Pourquoi la théorie de l’enfant autiste prisonnier de lui-même à cause de sa mère, popularisée par le psychanalyste Bruno Bettelheim dans «La Forteresse vide», publié en 1967, ne perdure-t-elle qu’en France? La réponse est à chercher d’abord chez les psychanalystes, rétifs à toute évaluation de leur pratique. Beaucoup sont restés sourds à la mise en évidence d’une forte composante génétique de la maladie qui, sans percer le mystère de ses causes, discréditait les modélisations psychanalytiques.

Un milieu psychanalytique hostile

Quelques-uns restent ouverts à cette évolution. Pour la psychanalyste Marie-Christine Laznik, partisane d’une intervention précoce et donc du dépistage des troubles de la communication chez les nourrissons, la cause est entendue: «Bettelheim était complètement à côté de la plaque. Les mères n’ont rien à voir avec l’origine de l’autisme», affirme-t-elle. Une hypothèse qui ne reflète pas forcément les positions d’un milieu psycha­nalytique encore souvent hostile aux techniques éducatives et comportementalistes (Teacch, ABA…), pourtant appliquées avec succès dans de nombreux pays.

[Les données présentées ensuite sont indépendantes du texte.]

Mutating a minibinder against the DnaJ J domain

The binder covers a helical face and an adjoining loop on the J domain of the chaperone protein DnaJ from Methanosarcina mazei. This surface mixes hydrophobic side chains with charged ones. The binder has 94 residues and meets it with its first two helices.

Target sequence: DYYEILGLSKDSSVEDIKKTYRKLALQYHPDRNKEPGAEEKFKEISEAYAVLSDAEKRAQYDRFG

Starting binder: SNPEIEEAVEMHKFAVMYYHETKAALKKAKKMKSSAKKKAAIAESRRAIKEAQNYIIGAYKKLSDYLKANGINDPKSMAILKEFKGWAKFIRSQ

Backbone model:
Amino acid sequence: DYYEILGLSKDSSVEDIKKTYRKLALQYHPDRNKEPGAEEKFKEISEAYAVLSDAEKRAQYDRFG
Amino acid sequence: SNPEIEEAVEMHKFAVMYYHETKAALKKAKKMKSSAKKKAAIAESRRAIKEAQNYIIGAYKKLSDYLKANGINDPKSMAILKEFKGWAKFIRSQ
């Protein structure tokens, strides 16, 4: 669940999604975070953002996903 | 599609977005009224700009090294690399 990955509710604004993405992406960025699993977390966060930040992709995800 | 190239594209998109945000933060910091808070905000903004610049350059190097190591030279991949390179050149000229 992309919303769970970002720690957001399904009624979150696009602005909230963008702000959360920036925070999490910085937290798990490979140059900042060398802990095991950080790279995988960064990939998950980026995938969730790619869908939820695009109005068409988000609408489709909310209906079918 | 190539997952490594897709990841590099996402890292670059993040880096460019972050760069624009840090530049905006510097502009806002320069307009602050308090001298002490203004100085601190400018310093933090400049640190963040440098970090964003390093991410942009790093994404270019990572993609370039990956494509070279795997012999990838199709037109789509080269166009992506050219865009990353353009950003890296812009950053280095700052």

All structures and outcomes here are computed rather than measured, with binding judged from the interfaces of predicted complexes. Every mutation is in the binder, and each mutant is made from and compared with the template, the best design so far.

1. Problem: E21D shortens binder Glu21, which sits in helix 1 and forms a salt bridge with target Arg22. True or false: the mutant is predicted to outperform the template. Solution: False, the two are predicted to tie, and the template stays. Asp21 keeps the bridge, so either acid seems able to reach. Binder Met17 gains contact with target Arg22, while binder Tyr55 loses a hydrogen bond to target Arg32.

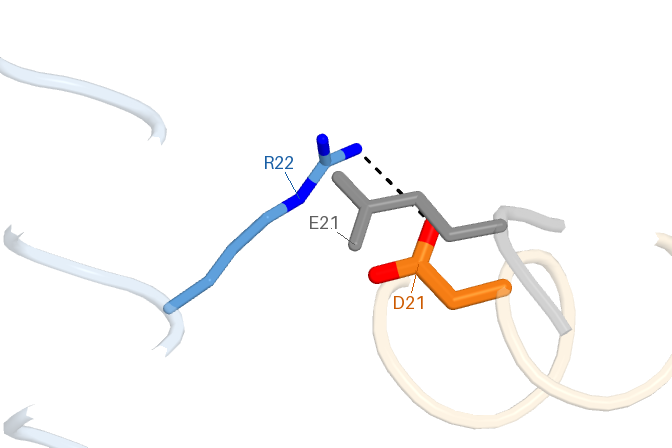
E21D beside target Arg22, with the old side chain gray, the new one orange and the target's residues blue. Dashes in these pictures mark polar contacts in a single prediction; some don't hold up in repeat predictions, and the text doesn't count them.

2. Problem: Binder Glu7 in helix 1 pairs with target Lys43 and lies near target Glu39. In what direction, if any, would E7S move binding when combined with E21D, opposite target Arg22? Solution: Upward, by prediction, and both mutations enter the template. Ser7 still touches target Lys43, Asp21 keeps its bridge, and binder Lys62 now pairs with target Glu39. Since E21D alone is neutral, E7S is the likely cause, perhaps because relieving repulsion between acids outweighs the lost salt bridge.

En 2007, la revue médicale internationale «The Lancet» s’étonnait de voir une méthode comme le packing (qui consiste à envelopper les enfants dans des linges humides et froids pour leur faire prendre conscience des limites de leur corps) soit utilisée en routine en France sans jamais avoir été testée. En France et nulle part ailleurs! D’autres psychanalystes proposent encore, là aussi uniquement en France, l’éloignement des parents.
La Fondation FondaMental, dirigée par le professeur Marion Leboyer (université de Créteil), a mis en place des programmes de recherche et de prise en charge de l’enfant autiste basés sur les voies ouvertes par la neurobiologie.